Enbridge Inc. and Enterprise Products Partners LP agreed to jointly develop and market a deepwater offshore crude oil export terminal that will be able to load very large crude carriers.
The midstream companies are finalizing an equity participation agreement under which Enbridge may acquire an ownership interest in Enterprise's Sea Port Oil Terminal, or SPOT, subject to SPOT receiving a deepwater port license, according to a Dec. 9 news release.
The companies said initial efforts will be focused on looking for customers for the oil terminal. Enterprise reached a positive final investment decision for SPOT in July, pending federal authorization.

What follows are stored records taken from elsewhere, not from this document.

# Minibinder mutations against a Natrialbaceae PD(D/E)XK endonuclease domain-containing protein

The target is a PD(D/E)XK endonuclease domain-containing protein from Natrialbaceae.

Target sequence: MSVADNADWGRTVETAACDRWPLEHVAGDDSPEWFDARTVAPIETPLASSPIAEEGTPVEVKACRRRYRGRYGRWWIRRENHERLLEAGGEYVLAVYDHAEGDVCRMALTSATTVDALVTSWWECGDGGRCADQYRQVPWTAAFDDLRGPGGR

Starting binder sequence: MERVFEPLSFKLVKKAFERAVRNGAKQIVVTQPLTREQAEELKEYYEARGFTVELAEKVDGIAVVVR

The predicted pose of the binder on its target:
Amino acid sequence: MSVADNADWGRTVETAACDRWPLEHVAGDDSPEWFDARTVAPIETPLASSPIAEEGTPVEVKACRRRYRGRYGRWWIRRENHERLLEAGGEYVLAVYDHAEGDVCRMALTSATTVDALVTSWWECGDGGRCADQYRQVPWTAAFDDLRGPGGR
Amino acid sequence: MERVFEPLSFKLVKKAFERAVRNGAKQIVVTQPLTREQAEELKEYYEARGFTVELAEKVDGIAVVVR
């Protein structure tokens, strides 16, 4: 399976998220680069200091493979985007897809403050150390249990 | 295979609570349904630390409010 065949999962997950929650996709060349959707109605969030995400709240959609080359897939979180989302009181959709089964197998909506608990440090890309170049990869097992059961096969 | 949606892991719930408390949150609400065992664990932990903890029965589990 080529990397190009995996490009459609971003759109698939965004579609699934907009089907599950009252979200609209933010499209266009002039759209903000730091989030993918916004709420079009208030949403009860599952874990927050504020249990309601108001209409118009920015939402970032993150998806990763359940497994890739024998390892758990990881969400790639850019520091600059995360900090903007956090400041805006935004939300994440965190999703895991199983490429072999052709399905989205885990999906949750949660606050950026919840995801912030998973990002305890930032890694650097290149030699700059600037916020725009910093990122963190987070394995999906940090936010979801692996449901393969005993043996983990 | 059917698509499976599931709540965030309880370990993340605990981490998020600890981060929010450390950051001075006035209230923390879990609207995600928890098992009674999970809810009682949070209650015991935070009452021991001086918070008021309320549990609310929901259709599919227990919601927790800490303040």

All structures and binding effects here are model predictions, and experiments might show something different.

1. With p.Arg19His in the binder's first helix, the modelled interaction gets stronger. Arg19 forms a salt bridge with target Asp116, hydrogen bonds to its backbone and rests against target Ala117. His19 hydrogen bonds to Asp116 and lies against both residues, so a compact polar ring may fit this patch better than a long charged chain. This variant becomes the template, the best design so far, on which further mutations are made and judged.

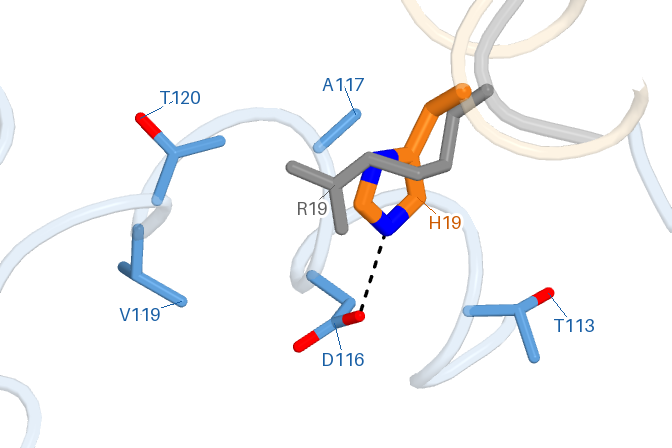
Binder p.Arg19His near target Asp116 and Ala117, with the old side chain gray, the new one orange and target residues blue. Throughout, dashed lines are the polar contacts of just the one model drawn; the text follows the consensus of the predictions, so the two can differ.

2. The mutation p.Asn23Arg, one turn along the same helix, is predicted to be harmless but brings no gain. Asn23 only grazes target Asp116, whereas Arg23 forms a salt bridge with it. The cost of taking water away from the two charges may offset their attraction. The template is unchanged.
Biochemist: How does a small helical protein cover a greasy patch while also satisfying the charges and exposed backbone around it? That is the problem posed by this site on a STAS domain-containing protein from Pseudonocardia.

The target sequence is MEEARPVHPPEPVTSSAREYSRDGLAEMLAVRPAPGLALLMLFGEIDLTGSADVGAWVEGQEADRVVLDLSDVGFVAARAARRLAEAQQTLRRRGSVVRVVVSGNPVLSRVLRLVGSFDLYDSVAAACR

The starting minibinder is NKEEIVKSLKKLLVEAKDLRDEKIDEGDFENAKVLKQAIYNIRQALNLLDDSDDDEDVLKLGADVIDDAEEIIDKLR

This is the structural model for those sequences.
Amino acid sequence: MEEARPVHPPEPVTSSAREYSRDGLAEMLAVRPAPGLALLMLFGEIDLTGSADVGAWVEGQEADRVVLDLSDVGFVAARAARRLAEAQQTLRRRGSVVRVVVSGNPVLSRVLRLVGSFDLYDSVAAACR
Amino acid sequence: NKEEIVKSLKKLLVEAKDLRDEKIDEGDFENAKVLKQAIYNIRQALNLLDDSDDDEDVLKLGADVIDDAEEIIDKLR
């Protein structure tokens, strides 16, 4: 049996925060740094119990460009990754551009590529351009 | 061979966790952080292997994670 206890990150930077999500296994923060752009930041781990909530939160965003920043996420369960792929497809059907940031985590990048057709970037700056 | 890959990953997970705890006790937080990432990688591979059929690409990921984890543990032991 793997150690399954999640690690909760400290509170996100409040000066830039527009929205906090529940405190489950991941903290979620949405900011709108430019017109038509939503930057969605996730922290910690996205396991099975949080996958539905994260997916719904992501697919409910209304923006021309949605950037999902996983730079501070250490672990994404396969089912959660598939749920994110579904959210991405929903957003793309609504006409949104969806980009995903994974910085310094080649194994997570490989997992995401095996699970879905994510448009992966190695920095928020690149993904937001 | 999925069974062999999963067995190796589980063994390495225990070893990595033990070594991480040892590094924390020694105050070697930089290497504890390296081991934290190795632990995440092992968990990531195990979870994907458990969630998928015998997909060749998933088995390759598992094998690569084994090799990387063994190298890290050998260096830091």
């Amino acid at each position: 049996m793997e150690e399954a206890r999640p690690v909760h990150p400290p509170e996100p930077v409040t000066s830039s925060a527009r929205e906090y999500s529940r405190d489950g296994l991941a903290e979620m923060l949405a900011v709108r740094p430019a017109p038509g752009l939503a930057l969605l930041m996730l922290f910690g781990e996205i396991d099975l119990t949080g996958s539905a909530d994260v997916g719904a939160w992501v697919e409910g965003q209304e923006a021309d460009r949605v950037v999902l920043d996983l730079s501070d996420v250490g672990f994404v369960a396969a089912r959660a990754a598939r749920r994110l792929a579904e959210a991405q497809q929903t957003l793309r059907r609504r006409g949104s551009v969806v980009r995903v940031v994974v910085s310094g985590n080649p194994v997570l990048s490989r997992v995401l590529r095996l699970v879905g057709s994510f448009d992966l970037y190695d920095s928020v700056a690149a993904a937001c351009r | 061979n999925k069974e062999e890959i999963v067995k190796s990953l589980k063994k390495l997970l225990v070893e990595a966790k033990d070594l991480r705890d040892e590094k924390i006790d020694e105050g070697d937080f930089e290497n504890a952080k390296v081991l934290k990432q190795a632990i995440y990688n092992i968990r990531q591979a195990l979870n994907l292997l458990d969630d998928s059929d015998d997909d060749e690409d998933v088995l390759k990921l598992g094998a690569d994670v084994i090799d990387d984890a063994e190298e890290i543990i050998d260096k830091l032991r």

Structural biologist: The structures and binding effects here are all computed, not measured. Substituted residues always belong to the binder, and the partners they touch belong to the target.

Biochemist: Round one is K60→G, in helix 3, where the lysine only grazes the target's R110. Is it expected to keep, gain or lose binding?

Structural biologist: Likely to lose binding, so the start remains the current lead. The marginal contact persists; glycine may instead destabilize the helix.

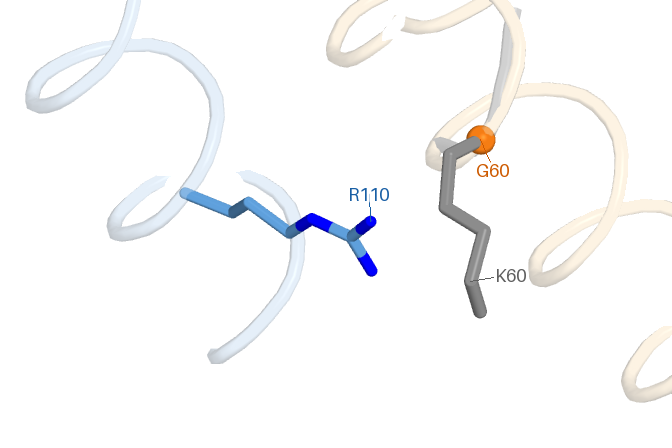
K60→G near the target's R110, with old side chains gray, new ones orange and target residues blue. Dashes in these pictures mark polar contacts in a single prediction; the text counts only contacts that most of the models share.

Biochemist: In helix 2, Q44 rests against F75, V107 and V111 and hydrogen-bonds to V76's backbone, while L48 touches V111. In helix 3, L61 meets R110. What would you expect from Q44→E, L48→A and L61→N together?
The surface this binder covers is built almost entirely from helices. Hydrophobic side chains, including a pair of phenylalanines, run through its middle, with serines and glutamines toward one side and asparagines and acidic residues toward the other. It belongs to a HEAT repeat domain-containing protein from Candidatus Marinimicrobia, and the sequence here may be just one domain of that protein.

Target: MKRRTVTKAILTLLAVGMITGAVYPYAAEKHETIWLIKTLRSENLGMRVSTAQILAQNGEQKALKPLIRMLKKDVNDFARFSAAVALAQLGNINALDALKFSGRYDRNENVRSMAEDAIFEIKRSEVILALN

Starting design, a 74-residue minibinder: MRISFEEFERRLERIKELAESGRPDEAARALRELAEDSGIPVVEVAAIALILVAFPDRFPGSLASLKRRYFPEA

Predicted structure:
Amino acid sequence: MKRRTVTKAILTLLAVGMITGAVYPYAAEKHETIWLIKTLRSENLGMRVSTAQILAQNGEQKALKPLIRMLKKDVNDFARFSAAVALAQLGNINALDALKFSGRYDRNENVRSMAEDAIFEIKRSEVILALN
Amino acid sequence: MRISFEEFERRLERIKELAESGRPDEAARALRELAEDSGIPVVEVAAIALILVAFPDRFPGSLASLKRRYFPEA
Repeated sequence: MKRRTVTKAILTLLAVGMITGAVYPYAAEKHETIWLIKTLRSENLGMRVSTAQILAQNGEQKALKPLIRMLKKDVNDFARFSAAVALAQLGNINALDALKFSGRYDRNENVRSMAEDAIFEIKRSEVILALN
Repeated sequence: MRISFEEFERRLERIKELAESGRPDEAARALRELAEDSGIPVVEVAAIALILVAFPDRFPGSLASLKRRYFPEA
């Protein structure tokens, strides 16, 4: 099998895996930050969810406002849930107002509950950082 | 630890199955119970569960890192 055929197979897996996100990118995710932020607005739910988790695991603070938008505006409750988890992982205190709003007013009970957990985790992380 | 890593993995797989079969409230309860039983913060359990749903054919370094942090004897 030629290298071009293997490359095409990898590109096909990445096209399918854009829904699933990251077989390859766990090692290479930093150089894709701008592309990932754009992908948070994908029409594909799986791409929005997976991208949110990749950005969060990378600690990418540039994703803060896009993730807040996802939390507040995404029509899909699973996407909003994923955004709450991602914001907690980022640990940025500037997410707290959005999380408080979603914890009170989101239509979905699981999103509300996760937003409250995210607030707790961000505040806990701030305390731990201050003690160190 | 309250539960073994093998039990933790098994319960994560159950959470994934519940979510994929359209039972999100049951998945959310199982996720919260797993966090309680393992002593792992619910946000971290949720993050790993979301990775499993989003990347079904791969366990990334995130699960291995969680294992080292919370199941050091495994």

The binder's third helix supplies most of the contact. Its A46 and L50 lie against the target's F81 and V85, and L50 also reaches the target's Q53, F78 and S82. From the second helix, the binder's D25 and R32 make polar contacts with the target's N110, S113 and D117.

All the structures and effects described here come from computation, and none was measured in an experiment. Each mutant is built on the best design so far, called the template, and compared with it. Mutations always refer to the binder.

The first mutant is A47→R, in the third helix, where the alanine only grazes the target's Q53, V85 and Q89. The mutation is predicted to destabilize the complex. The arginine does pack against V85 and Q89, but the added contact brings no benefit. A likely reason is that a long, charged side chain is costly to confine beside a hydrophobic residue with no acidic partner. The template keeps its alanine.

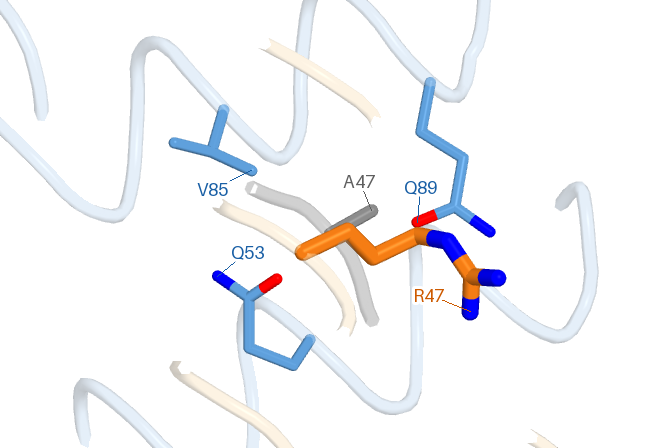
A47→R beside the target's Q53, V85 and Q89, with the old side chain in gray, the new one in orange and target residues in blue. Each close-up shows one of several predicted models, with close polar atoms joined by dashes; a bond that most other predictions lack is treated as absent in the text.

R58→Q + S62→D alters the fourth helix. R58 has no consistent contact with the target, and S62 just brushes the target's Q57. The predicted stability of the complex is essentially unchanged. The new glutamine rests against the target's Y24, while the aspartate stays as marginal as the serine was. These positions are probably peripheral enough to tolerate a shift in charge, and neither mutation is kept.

In addition, Enbridge decided to move forward with developing its Jones Creek crude oil storage terminal, which will have up to 15 million barrels of storage. The terminal will also have access to crude oil from major North American basins as well as refineries and export terminals in Houston through Seaway Crude Pipeline Co. LLC's crude pipeline system.
Seaway said in November that it will start a binding open season for committed service on an expansion of its crude pipe system. The expansion is expected to add at least 200,000 barrels per day of light crude capacity.
Enbridge also said it expects Texas COLT, a planned crude oil export terminal on the U.S. Gulf Coast, to be able to proceed with continued growth in the oil export market. Texas COLT is a joint venture between Enbridge and German logistics service provider Oiltanking GmbH.